- Work to complete
When you copy the entries, match them exactly and omit the pictures.

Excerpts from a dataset
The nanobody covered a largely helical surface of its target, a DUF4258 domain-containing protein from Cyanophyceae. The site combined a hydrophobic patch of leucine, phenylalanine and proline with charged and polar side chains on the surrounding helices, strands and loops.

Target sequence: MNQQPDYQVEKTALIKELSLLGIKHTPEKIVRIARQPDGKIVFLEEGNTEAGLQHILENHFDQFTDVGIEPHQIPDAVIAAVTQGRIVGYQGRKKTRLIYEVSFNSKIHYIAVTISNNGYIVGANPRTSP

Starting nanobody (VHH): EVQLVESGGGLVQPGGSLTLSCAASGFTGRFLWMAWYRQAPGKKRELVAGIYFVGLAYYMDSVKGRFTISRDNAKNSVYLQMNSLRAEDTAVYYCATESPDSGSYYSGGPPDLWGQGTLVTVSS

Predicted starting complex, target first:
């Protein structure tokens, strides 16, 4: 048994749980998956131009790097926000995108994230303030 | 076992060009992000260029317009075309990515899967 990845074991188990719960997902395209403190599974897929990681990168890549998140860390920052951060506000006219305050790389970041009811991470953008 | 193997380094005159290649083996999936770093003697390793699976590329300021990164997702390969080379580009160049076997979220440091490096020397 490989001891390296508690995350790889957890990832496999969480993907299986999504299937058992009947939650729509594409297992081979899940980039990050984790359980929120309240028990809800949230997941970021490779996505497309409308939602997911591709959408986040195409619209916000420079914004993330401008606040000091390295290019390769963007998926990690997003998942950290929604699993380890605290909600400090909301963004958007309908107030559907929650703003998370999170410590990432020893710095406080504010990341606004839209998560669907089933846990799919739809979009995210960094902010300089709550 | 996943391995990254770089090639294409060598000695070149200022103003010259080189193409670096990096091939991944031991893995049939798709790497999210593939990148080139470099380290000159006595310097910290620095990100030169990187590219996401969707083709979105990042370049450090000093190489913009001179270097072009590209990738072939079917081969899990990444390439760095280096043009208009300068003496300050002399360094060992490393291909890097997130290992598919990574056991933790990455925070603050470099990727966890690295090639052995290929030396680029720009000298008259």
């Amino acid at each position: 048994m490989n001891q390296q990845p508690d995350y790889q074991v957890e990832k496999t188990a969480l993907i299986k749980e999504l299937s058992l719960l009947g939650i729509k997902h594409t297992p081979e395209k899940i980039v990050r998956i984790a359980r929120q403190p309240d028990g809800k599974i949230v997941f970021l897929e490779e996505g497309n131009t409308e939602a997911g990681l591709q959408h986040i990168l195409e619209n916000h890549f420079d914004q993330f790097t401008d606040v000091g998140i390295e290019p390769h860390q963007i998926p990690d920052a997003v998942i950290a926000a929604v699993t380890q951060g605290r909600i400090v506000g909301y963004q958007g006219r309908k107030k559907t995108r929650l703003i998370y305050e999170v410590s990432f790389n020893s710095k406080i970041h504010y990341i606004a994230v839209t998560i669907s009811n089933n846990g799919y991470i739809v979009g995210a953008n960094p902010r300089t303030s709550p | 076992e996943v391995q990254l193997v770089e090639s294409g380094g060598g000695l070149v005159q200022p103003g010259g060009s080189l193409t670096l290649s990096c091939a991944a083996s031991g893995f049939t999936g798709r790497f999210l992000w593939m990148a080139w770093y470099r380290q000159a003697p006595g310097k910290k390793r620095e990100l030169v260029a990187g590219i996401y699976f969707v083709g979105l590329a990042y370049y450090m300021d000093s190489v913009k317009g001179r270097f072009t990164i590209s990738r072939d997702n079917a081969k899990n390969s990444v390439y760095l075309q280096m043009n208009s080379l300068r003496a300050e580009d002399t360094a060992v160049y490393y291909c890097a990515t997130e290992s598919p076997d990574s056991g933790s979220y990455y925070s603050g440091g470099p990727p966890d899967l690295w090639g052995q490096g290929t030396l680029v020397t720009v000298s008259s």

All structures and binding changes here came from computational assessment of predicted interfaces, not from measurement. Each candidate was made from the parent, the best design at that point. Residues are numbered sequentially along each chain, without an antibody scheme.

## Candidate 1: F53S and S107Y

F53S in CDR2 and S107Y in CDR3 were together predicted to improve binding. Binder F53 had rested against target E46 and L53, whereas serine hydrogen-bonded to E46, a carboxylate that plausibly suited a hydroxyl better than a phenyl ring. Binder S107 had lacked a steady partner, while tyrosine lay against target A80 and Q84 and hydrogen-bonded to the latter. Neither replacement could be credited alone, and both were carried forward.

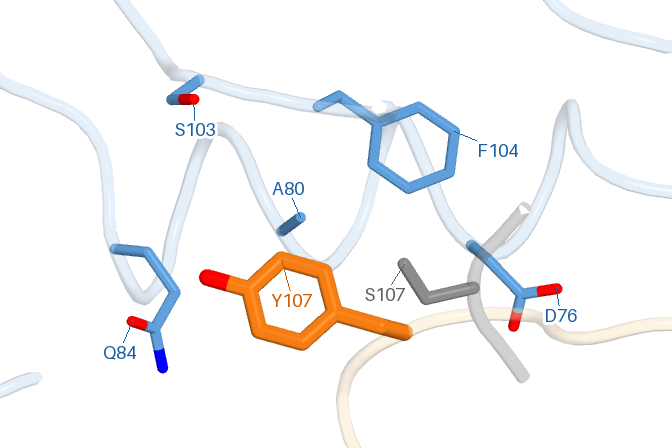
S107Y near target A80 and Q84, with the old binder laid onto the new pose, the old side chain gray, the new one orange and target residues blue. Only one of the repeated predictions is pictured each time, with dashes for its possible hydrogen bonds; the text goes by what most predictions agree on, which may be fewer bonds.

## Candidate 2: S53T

- Task solution
The nanobody covered a largely helical surface of its target, a DUF4258 domain-containing protein from Cyanophyceae. The site combined a hydrophobic patch of leucine, phenylalanine and proline with charged and polar side chains on the surrounding helices, strands and loops.

Target sequence: MNQQPDYQVEKTALIKELSLLGIKHTPEKIVRIARQPDGKIVFLEEGNTEAGLQHILENHFDQFTDVGIEPHQIPDAVIAAVTQGRIVGYQGRKKTRLIYEVSFNSKIHYIAVTISNNGYIVGANPRTSP

Starting nanobody (VHH): EVQLVESGGGLVQPGGSLTLSCAASGFTGRFLWMAWYRQAPGKKRELVAGIYFVGLAYYMDSVKGRFTISRDNAKNSVYLQMNSLRAEDTAVYYCATESPDSGSYYSGGPPDLWGQGTLVTVSS

Predicted starting complex, target first:
């Protein structure tokens, strides 16, 4: 048994749980998956131009790097926000995108994230303030 | 076992060009992000260029317009075309990515899967 990845074991188990719960997902395209403190599974897929990681990168890549998140860390920052951060506000006219305050790389970041009811991470953008 | 193997380094005159290649083996999936770093003697390793699976590329300021990164997702390969080379580009160049076997979220440091490096020397 490989001891390296508690995350790889957890990832496999969480993907299986999504299937058992009947939650729509594409297992081979899940980039990050984790359980929120309240028990809800949230997941970021490779996505497309409308939602997911591709959408986040195409619209916000420079914004993330401008606040000091390295290019390769963007998926990690997003998942950290929604699993380890605290909600400090909301963004958007309908107030559907929650703003998370999170410590990432020893710095406080504010990341606004839209998560669907089933846990799919739809979009995210960094902010300089709550 | 996943391995990254770089090639294409060598000695070149200022103003010259080189193409670096990096091939991944031991893995049939798709790497999210593939990148080139470099380290000159006595310097910290620095990100030169990187590219996401969707083709979105990042370049450090000093190489913009001179270097072009590209990738072939079917081969899990990444390439760095280096043009208009300068003496300050002399360094060992490393291909890097997130290992598919990574056991933790990455925070603050470099990727966890690295090639052995290929030396680029720009000298008259």
């Amino acid at each position: 048994m490989n001891q390296q990845p508690d995350y790889q074991v957890e990832k496999t188990a969480l993907i299986k749980e999504l299937s058992l719960l009947g939650i729509k997902h594409t297992p081979e395209k899940i980039v990050r998956i984790a359980r929120q403190p309240d028990g809800k599974i949230v997941f970021l897929e490779e996505g497309n131009t409308e939602a997911g990681l591709q959408h986040i990168l195409e619209n916000h890549f420079d914004q993330f790097t401008d606040v000091g998140i390295e290019p390769h860390q963007i998926p990690d920052a997003v998942i950290a926000a929604v699993t380890q951060g605290r909600i400090v506000g909301y963004q958007g006219r309908k107030k559907t995108r929650l703003i998370y305050e999170v410590s990432f790389n020893s710095k406080i970041h504010y990341i606004a994230v839209t998560i669907s009811n089933n846990g799919y991470i739809v979009g995210a953008n960094p902010r300089t303030s709550p | 076992e996943v391995q990254l193997v770089e090639s294409g380094g060598g000695l070149v005159q200022p103003g010259g060009s080189l193409t670096l290649s990096c091939a991944a083996s031991g893995f049939t999936g798709r790497f999210l992000w593939m990148a080139w770093y470099r380290q000159a003697p006595g310097k910290k390793r620095e990100l030169v260029a990187g590219i996401y699976f969707v083709g979105l590329a990042y370049y450090m300021d000093s190489v913009k317009g001179r270097f072009t990164i590209s990738r072939d997702n079917a081969k899990n390969s990444v390439y760095l075309q280096m043009n208009s080379l300068r003496a300050e580009d002399t360094a060992v160049y490393y291909c890097a990515t997130e290992s598919p076997d990574s056991g933790s979220y990455y925070s603050g440091g470099p990727p966890d899967l690295w090639g052995q490096g290929t030396l680029v020397t720009v000298s008259s």

All structures and binding changes here came from computational assessment of predicted interfaces, not from measurement. Each candidate was made from the parent, the best design at that point. Residues are numbered sequentially along each chain, without an antibody scheme.

## Candidate 1: F53S and S107Y

F53S in CDR2 and S107Y in CDR3 were together predicted to improve binding. Binder F53 had rested against target E46 and L53, whereas serine hydrogen-bonded to E46, a carboxylate that plausibly suited a hydroxyl better than a phenyl ring. Binder S107 had lacked a steady partner, while tyrosine lay against target A80 and Q84 and hydrogen-bonded to the latter. Neither replacement could be credited alone, and both were carried forward.

S107Y near target A80 and Q84, with the old binder laid onto the new pose, the old side chain gray, the new one orange and target residues blue. Only one of the repeated predictions is pictured each time, with dashes for its possible hydrogen bonds; the text goes by what most predictions agree on, which may be fewer bonds.

## Candidate 2: S53T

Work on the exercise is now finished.